Fauna, a Portland-area activist with local decriminalization advocates DecrimOR and harm-reduction sex worker outreach group Stroll PDX, says there are clear disparities in who actually gets charged with prostitution in Oregon.
"The vast majority [are] women of color, Black women, trans women, people who are already marginalized and easy targets," she says. "It's not higher-end white sex workers who have more safety networks."
The Sex Workers Project is gearing up for an all-out public relations campaign, which it calls DecrimwORk. Grant says that includes state-level efforts around "decriminalizing, destigmatizing and decarcerating sex workers in the state."
And if the strategy works here? "We're looking at that being our model," Grant says, "as we would succeed in decriminalizing sex work in Oregon and then expand that into other states."
At least one Oregon man is enthusiastic enough to fund the plan. Last fall, SWP received a $1.2 million gift from an anonymous donor. WW has learned that donor is philanthropist Aaron Boonshoft, a Portland resident and son of wealthy Ohio commodities trader Oscar Boonshoft.
Aaron Boonshoft is not a household name in Oregon, and while records show he made some political contributions in the early 2000s, he is not known locally as a political donor.
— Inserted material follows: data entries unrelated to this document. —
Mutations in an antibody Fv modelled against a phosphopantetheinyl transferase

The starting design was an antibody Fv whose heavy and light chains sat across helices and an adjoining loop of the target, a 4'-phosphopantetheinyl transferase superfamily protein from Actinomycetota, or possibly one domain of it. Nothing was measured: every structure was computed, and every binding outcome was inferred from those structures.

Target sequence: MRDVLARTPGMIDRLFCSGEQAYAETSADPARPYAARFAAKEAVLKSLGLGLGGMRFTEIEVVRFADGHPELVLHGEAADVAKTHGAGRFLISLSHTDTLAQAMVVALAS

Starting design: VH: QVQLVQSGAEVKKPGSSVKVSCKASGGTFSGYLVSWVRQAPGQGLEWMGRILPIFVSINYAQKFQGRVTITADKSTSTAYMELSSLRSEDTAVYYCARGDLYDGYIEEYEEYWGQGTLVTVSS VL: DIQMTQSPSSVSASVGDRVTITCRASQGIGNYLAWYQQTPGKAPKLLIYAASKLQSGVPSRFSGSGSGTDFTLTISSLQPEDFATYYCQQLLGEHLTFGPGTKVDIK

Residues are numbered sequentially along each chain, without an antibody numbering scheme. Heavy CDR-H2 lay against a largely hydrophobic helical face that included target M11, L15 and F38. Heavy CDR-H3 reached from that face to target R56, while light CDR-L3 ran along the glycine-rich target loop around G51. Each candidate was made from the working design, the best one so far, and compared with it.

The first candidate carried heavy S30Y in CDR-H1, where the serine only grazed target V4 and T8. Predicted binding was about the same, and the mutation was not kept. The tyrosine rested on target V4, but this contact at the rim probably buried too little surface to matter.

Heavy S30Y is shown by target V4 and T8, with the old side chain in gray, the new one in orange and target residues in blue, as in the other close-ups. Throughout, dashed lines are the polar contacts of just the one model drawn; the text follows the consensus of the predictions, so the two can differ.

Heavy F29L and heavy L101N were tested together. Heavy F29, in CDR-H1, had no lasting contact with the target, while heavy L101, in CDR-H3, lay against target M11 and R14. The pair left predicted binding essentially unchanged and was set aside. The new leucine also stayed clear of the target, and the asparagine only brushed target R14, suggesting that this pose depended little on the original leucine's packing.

But public records from his 2019 divorce settlement offer a glimpse into his fortune: His ex-wife received tens of millions, including dozens of parcels of real estate.
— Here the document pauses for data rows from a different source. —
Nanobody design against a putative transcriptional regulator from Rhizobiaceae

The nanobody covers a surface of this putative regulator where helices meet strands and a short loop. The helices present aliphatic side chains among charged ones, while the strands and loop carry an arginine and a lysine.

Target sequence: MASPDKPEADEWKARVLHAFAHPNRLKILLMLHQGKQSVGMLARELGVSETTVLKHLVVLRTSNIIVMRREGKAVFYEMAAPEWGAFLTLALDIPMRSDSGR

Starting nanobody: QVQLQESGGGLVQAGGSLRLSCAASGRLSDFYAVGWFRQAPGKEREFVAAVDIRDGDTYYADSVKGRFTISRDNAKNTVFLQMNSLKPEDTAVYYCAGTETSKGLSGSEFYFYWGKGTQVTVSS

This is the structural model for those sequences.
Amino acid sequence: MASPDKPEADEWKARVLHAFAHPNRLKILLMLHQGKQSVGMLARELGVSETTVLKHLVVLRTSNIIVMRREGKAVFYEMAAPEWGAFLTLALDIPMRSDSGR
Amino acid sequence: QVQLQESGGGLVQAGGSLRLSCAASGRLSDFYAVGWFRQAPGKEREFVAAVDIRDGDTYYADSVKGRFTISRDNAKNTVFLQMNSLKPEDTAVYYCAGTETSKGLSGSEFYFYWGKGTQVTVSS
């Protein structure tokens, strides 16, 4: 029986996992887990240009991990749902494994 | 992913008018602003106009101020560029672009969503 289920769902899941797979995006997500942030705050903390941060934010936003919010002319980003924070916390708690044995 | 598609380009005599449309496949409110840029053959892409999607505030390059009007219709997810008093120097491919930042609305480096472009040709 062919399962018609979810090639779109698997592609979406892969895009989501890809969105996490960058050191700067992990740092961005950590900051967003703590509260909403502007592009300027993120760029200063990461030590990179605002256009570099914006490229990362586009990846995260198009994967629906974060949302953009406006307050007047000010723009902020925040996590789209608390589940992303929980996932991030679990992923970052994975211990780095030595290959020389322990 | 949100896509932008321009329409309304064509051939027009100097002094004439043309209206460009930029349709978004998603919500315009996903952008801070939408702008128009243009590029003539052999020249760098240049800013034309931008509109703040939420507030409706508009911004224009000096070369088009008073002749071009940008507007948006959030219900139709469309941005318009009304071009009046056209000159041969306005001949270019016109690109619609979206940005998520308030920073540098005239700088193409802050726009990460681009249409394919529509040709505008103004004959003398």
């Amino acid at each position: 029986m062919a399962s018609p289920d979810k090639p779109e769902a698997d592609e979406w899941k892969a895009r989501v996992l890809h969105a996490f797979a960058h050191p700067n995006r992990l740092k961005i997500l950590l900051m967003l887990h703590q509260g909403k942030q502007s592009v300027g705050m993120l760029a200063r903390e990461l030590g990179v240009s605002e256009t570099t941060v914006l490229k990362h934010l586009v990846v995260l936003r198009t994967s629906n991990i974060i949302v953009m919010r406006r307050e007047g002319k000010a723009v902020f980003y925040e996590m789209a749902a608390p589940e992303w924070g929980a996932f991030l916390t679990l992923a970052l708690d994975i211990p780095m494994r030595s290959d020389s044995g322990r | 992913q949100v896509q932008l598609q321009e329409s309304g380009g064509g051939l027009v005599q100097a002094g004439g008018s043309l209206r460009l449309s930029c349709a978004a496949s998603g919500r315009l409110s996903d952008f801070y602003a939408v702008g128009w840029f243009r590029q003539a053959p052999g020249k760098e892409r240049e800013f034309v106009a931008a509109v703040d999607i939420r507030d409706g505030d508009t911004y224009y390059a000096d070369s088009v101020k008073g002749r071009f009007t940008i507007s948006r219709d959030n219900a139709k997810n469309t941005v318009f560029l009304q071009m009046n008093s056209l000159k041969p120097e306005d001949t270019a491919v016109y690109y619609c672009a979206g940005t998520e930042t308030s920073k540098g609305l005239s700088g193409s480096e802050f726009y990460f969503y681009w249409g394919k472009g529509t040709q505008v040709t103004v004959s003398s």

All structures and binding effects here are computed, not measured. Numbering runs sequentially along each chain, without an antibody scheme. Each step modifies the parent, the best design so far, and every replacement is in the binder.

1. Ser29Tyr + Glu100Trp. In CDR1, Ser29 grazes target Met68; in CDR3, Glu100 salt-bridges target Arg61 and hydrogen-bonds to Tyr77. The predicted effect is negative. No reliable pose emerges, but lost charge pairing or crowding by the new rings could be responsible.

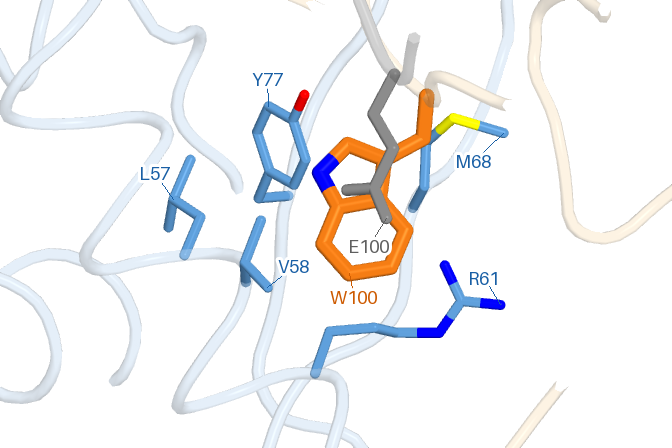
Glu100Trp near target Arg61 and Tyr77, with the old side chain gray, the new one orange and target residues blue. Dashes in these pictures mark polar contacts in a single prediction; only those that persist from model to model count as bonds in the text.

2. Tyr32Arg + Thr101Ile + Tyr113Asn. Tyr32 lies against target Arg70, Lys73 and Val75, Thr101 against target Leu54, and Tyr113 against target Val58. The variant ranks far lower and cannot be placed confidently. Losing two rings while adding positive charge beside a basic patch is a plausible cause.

Boonshoft declined to comment through a spokesperson: "Mr. Boonshoft wants the focus to be on this important cause and the community of people who deserve rights as workers, as citizens and humans."
Passing a law doesn't typically require a million dollars. SWP's war chest and its hiring of longtime ballot measure consultant Ted Blaszak suggest the project is prepared to decriminalize sex work via the same method Oregon struck weed and meth from the criminal code: the ballot box.
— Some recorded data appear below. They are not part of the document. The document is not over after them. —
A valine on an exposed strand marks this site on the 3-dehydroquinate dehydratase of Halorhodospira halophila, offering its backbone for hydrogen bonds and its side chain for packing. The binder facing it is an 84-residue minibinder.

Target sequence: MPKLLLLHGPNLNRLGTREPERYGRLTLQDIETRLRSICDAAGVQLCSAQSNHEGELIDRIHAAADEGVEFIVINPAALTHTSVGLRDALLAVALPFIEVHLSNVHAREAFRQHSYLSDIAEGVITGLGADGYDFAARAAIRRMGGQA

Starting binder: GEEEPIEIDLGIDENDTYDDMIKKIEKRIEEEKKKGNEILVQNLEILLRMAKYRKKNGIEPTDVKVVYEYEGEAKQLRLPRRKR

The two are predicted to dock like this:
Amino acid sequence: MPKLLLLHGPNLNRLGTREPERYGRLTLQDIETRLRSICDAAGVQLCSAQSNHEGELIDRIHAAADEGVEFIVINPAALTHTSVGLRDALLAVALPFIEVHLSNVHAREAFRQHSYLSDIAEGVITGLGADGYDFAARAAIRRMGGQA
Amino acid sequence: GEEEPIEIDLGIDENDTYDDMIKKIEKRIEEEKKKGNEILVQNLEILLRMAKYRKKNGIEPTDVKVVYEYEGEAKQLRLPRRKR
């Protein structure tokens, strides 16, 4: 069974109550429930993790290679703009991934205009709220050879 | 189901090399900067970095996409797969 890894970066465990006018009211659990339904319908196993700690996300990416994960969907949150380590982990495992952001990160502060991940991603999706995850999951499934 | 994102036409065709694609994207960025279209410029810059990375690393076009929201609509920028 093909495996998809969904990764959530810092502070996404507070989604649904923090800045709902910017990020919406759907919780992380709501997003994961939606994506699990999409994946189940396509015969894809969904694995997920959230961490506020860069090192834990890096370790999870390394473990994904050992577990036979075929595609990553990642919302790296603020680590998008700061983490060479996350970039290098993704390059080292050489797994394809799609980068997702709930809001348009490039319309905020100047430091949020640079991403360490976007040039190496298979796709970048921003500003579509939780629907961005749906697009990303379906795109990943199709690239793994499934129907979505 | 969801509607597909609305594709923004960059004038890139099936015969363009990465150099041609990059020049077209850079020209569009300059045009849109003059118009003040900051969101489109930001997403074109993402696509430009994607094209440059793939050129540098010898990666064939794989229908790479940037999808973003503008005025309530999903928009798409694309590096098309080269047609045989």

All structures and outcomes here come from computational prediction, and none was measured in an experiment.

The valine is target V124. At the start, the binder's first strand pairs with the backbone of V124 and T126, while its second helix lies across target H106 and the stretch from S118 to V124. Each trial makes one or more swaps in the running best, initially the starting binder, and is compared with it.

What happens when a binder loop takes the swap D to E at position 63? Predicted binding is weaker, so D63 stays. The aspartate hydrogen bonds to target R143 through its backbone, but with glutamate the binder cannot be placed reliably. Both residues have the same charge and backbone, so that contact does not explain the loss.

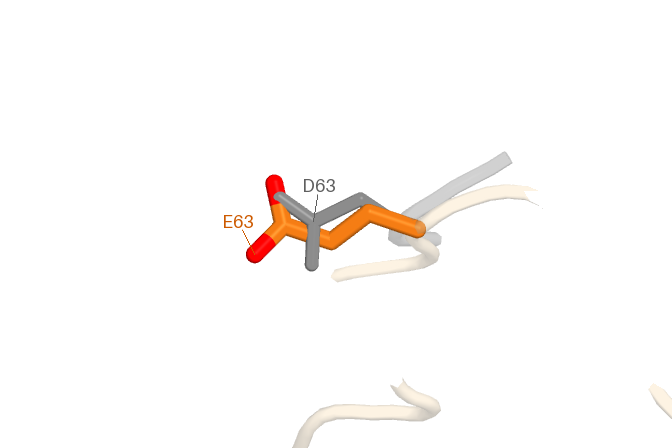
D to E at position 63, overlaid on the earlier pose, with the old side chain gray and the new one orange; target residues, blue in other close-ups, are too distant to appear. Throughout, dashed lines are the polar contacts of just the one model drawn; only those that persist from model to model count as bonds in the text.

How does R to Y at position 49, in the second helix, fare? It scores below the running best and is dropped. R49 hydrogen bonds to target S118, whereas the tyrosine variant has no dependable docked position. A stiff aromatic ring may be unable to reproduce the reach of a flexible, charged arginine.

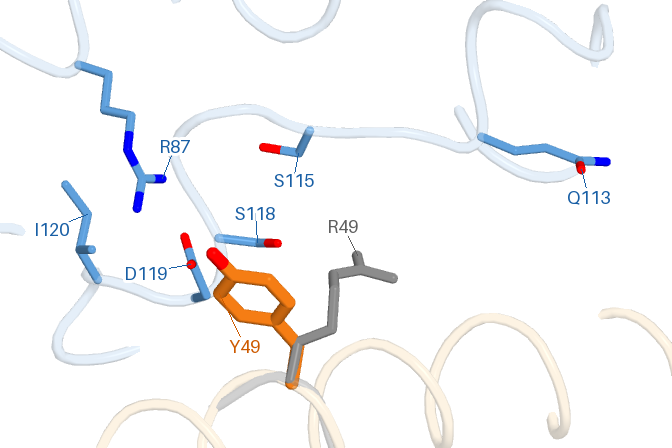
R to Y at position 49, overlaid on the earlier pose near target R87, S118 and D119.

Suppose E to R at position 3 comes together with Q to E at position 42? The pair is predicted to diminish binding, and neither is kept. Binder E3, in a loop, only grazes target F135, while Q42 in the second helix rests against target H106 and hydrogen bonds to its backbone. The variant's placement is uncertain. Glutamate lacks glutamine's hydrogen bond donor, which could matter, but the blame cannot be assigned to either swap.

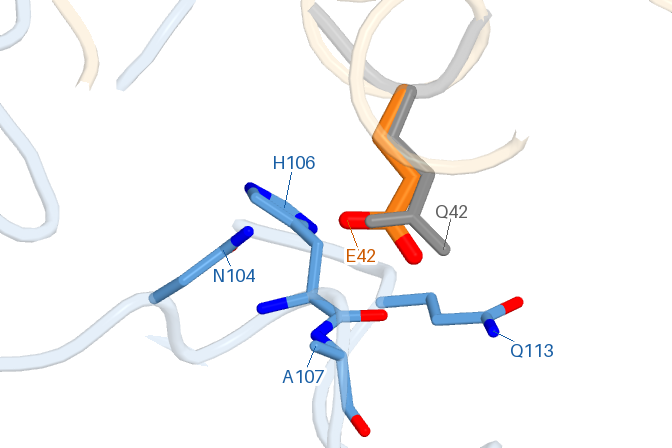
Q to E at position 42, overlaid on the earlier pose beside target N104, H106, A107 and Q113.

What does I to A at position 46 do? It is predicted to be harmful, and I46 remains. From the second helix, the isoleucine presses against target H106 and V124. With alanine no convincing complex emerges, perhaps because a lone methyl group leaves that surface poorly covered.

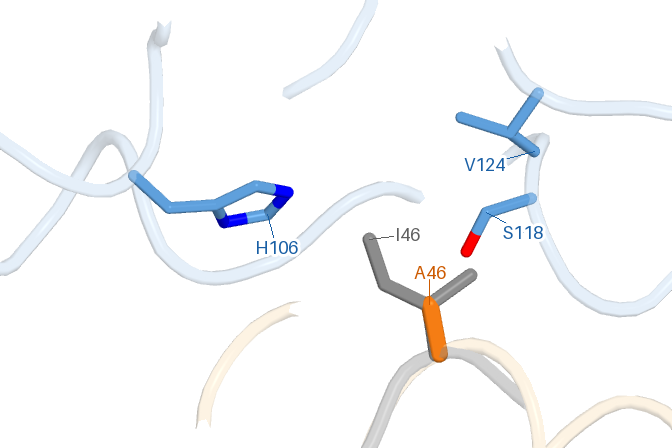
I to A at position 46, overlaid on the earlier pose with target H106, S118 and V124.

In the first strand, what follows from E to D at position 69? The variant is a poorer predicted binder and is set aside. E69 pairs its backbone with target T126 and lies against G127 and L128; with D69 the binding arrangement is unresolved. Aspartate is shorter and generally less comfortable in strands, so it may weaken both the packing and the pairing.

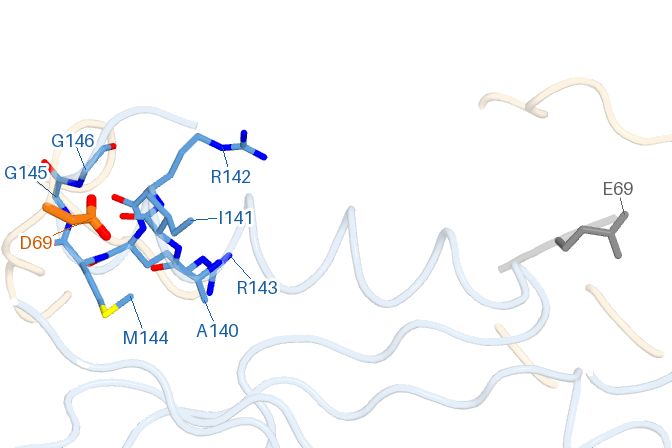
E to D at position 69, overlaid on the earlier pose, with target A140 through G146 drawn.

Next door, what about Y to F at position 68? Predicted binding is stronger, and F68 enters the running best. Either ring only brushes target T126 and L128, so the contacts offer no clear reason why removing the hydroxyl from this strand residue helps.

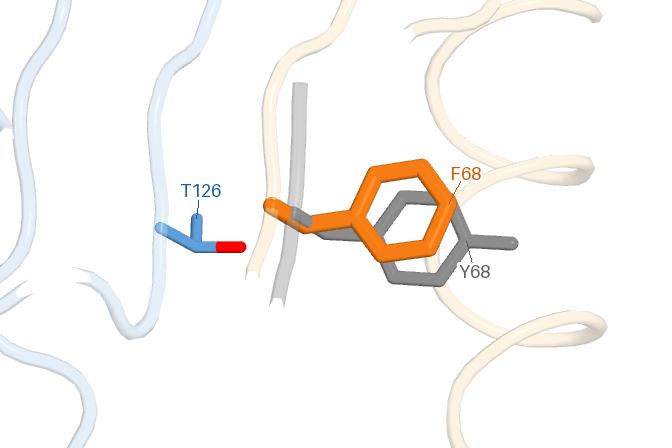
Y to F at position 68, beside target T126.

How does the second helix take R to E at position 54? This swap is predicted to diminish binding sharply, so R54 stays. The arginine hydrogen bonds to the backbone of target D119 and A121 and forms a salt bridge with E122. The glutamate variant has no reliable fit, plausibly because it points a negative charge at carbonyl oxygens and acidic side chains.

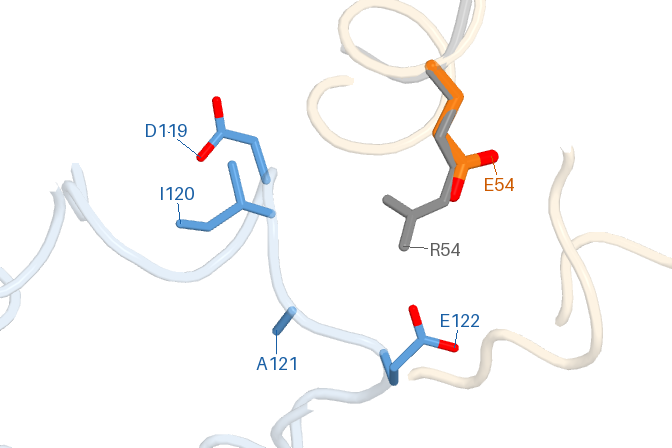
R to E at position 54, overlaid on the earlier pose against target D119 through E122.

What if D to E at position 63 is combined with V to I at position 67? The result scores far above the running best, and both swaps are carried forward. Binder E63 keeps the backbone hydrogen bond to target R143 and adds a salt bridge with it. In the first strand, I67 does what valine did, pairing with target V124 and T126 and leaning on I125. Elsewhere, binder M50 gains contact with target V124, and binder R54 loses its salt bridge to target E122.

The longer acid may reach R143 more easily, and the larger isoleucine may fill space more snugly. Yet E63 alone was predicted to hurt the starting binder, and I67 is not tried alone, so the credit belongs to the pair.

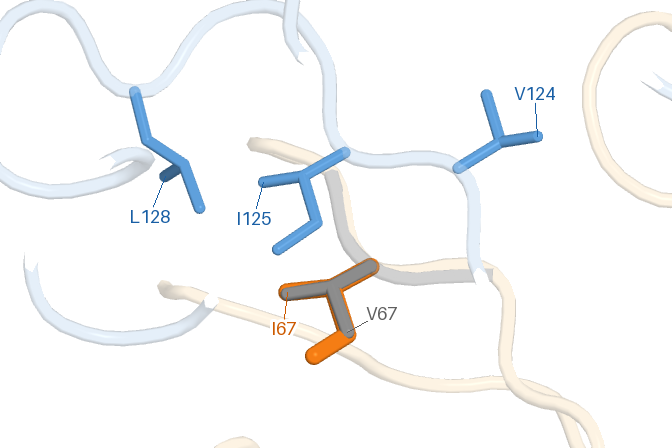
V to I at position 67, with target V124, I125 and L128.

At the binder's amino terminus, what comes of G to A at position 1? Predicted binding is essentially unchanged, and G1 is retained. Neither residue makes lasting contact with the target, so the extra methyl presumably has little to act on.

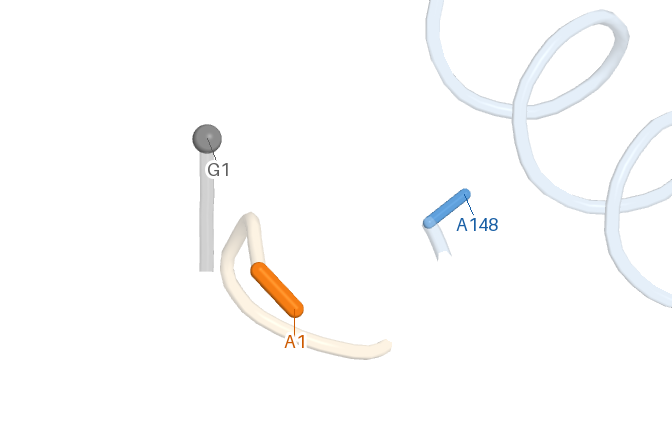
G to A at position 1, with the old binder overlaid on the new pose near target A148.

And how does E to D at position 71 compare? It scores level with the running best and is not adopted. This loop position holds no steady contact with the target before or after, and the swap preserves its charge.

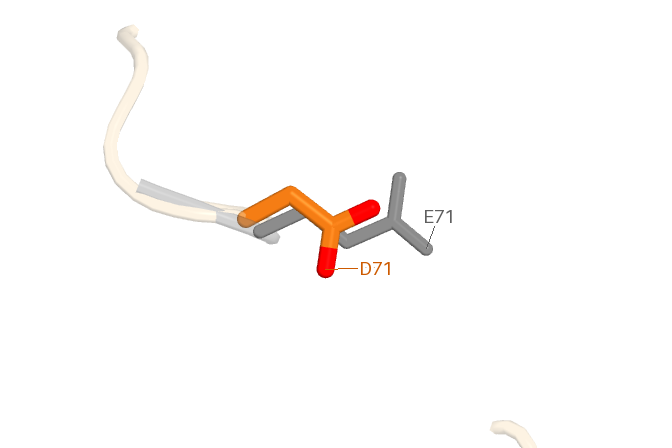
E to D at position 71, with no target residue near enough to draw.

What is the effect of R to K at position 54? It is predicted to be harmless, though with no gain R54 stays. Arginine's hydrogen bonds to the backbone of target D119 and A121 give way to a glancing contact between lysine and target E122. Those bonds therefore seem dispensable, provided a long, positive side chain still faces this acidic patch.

Grant says that's something SWP will consider if Nosse's bill doesn't pass. "It's a matter of not putting all our eggs in one basket," she says. "We don't want to limit ourselves by focusing just on the Oregon Legislature or a ballot initiative—we wanted to keep both options open. We also see a legislative effort as an opportunity to talk with Oregonians about the topic as we encourage folks to call their representatives asking them to support the bill."
The Oregon District Attorneys Association says it hasn't reviewed HB 3088 yet. The Oregon Department of Justice says it hasn't taken a position. The next step for the bill is getting a hearing before the House Judiciary Committee, chaired by Rep. Janelle Bynum (D-Clackamas). Bynum did not respond to a request for comment.
Grant and Bruce, the advocates, say they expect opposition to come from police and traditional opponents of sex work, who confuse sex trafficking and consensual sex work. (Such opposition could emerge from Vancouver, Wash.-based Shared Hope International, an evangelical antitrafficking organization that has lobbied for harsher penalties for the customers of Oregon sex workers.)
"Historically in the U.S., we've seen opposition from people who have a misunderstanding of human trafficking and sex work and conflate the two," says Grant. "And we want to be really clear that human trafficking exists within any labor sector—including the sex trades—and that sex work itself is not synonymous with exploitation."